_Exercise instructions_
The data below holds a line containing "Does leucine in" and a line containing "## Step 2: Positions 50 and 107"; please quote exactly those two lines and every line between them, and nothing else.

Data excerpts
-*-

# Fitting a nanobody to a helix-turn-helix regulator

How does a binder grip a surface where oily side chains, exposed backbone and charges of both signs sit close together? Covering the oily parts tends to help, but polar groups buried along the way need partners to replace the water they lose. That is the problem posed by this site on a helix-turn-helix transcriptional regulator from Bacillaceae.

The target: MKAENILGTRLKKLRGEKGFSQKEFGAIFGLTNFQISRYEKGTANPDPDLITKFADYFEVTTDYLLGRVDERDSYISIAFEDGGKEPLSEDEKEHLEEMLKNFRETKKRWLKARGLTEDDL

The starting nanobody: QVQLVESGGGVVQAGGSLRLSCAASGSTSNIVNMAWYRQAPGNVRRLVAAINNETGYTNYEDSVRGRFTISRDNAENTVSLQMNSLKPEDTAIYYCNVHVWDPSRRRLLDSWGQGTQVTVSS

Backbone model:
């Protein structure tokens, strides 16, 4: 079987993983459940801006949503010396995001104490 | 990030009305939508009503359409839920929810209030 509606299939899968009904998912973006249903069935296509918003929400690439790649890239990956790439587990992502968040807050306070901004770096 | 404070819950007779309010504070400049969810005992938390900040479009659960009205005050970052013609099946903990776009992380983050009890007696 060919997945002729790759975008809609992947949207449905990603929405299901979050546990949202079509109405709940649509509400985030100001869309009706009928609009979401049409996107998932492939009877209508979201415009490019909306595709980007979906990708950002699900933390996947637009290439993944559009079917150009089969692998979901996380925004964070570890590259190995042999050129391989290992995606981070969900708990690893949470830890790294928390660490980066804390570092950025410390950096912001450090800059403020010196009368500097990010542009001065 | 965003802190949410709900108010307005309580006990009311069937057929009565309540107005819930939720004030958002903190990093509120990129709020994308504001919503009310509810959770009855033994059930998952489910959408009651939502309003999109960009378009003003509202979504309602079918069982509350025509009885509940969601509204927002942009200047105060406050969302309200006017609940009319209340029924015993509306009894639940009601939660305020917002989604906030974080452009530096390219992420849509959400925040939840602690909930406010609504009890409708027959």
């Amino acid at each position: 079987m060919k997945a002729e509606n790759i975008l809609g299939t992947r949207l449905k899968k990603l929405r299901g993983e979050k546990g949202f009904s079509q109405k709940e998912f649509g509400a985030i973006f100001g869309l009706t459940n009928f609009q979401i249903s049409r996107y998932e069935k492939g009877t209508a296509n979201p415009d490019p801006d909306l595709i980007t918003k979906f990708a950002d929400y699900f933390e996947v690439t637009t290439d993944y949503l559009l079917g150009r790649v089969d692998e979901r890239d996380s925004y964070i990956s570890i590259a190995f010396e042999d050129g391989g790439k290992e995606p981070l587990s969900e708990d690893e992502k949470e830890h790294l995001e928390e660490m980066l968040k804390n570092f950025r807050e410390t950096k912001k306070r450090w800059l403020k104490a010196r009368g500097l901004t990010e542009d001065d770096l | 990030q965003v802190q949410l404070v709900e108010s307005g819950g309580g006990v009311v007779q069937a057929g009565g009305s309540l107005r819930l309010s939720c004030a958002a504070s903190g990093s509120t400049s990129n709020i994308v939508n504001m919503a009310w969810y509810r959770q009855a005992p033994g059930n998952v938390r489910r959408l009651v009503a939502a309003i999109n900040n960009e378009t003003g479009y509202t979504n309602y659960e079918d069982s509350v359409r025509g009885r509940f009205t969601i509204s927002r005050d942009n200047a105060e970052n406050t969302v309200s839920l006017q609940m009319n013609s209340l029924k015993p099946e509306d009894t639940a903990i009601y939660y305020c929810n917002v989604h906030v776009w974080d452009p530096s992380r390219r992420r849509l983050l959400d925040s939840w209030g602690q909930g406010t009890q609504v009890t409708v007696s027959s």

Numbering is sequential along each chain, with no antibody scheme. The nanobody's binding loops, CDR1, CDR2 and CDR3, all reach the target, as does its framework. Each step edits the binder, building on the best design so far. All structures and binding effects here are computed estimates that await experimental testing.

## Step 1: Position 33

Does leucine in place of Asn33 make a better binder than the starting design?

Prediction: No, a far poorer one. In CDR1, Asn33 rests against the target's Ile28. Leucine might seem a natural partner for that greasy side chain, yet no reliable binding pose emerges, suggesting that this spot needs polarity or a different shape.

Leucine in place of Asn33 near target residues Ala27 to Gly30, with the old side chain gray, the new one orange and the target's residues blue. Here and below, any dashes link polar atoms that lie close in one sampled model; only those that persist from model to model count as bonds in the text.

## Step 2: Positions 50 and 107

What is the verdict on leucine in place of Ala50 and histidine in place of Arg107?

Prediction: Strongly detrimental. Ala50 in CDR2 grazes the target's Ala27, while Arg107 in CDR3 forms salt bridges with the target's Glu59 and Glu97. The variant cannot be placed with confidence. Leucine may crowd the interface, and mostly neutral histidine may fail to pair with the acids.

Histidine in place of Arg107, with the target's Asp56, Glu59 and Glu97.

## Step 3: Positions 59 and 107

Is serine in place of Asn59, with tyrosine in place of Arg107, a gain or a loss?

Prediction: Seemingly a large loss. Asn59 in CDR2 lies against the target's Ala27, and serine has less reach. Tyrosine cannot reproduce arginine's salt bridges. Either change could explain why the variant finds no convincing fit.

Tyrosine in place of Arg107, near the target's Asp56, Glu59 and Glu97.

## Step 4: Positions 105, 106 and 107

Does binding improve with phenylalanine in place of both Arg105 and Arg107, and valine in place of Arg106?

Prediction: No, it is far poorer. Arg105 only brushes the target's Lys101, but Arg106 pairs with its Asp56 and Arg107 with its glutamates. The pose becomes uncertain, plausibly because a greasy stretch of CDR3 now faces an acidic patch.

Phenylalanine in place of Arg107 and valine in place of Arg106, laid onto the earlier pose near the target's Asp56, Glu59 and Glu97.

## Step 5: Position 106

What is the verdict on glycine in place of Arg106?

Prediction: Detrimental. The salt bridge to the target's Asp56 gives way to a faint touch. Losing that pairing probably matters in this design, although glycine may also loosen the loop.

-*-

_Output below_
Does leucine in place of Asn33 make a better binder than the starting design?

Prediction: No, a far poorer one. In CDR1, Asn33 rests against the target's Ile28. Leucine might seem a natural partner for that greasy side chain, yet no reliable binding pose emerges, suggesting that this spot needs polarity or a different shape.

Leucine in place of Asn33 near target residues Ala27 to Gly30, with the old side chain gray, the new one orange and the target's residues blue. Here and below, any dashes link polar atoms that lie close in one sampled model; only those that persist from model to model count as bonds in the text.

## Step 2: Positions 50 and 107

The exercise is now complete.